FLOYD (’59): Back in the 1950s, the old trial lawyers, the preeminent defense lawyers—and I was a kid then—would tell the insurance company what to pay on a case. When it came up on the court docket, they would make a phone call to the claim manager and say, ‘Look, you’ve offered $5,000 on the case. I can settle it for $7,500.’ The insurance company would go along with the lawyer’s recommendation. Around the late ‘60s, early ‘70s, the lawyers were telling me, ‘These insurance companies do not take our advice anymore. They want to call the shots.’

 

Many say that civility among and public perception of lawyers has declined.

 

HITE (’53): In our state, all the lawyers who had motions pending would gather in the courtroom on motion day and wait ‘til their motions were called and listen to the cases being argued.
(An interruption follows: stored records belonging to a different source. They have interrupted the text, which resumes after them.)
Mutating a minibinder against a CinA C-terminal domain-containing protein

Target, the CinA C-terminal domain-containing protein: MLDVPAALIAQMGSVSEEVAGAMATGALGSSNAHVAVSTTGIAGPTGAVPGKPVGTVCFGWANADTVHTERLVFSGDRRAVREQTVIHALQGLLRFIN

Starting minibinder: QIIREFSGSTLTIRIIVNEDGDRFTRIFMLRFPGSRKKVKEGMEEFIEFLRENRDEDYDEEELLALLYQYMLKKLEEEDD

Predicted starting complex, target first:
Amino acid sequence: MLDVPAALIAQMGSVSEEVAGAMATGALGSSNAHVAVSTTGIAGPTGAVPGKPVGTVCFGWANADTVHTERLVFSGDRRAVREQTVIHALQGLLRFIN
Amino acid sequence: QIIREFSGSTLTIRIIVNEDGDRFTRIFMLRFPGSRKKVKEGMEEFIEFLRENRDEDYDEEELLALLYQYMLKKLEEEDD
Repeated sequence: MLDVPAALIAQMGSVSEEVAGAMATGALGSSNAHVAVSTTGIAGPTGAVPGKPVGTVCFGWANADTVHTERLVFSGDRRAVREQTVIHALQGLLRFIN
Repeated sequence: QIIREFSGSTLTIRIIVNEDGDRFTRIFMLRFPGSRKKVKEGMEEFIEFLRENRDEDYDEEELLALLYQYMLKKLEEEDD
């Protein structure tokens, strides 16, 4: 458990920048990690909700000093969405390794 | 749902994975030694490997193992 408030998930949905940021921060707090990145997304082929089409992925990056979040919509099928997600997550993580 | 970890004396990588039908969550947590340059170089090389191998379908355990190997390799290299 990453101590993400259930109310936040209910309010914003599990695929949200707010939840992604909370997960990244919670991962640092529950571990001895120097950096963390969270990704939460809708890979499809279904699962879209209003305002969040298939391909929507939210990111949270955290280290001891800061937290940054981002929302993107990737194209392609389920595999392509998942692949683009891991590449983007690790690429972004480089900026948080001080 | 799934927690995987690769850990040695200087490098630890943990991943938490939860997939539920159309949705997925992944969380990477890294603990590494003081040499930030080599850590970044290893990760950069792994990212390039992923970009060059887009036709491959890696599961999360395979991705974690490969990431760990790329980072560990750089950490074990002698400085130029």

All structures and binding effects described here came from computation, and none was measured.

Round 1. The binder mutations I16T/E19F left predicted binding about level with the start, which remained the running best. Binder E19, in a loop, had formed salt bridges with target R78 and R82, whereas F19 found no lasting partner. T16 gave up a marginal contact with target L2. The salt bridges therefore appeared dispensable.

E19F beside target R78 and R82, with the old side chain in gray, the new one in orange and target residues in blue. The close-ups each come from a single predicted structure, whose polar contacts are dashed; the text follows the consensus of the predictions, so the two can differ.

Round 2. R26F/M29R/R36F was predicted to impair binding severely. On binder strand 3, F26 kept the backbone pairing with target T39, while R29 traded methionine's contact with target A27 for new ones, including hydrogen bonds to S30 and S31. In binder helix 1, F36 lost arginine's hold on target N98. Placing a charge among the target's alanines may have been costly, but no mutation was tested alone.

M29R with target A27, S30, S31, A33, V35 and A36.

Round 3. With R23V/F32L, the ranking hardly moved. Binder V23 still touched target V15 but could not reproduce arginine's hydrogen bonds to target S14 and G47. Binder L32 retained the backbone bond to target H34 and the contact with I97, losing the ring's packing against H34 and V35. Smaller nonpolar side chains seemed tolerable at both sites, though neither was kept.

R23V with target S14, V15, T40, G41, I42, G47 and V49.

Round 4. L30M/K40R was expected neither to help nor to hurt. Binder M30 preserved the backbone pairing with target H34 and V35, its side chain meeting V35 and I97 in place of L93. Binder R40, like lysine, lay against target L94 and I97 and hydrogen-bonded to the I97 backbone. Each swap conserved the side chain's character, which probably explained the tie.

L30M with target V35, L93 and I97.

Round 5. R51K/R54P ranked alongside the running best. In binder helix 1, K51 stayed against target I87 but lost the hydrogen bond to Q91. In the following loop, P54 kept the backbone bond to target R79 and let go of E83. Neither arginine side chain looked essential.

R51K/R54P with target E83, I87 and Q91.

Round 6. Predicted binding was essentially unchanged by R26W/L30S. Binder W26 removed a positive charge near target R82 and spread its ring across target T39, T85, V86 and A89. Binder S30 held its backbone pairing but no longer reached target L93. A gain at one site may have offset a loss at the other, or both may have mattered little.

We were able to become better acquainted and we learned a lot from observing other lawyers, and we learned to get along.

 

SCHLAPPRIZZI (’59): There was a major [split] between lawyers who had been practicing 25 years and those practicing less. Young lawyers wanted to get out of school, hang out a neon sign and get the business and succeed. And the older lawyers said, ‘Wait a minute. We were always told that your reputation was everything. You got a following and that’s how you became successful.’

 

DAVIS (’58): The litigation arena has become far more adversarial in a personal way. In the old days, trial lawyers used to fight pretty hard in court for their clients, but they otherwise respected each other and were friendly and courteous. Now, particularly in the big-dollar litigation, it can get pretty nasty.

 

FLOYD (’59): I think lawyers were held in high esteem back in the 1950s and ‘60s. Now when I walk in a courtroom, I’m the most suspected and unbelievable person in the courtroom, at the bottom of the totem pole. I have to dig myself out of a hole. You have to earn their trust.

 

Who knows what the legal profession will look like in the future?

 

FLOYD (’59): I think in the next 10 years we won’t be trying many automobile collision cases anymore because they’ll have automatic cars. Of course, we may be suing the manufacturers of the equipment that automate the cars when they go haywire.

 

WEINHAUS (’57): The mid-size firms are just beginning to crumble and disappear. So you’re gonna have to be on your own as an entrepreneur. You’re going to have to learn survival techniques and ingenious techniques to use the law to help people and make a living as well.

 

SCHLAPPRIZZI (’59): With technology comes a whole bundle of different rights that have to be sorted out. There’s always gonna be a right and a wrong, and rules, but they’re probably going to be modified as we stumble through the future.

 

For now, retirement is not an option.

 

McMULLEN (’59): I keep working because my firm allows me to and because I enjoy it. I like making a contribution to help somebody who thinks maybe I can be of some use to them.

 

BALLOUN (’54): My wife and I became foster parents almost 30 years ago and we’ve cared for a number of foster children. I have a 16-year-old daughter, so my last child was adopted when I was 70. When they ask me when I plan to retire, I always tell ‘em, ‘As soon as I get my youngest kid out of college, I might go part-time.’

 

FLOYD (’59): I think if I quit I would feel like less of a person. Secondly, I do it for health reasons. I see so many judges and lawyers who retire at 70 and they don’t make it to 80. [Working] also gives me the satisfaction of knowing I’m still doing some good in the world. I wish I knew when I was 30 what I know now.

 

HITE (’53): I don’t know what else I would do. I enjoy coming to the office. I just can’t sit home and twiddle my thumbs all day.

 

KOHN (’55): I believe a person, if he or she is lucky, should engage in his highest and best use. I feel being a trial lawyer is my highest and best. I will retire when the marketplace requires me to do it because I don’t have any more clients, or when God tells me I’ve got to slow down. Until that happens, why on earth should I retire?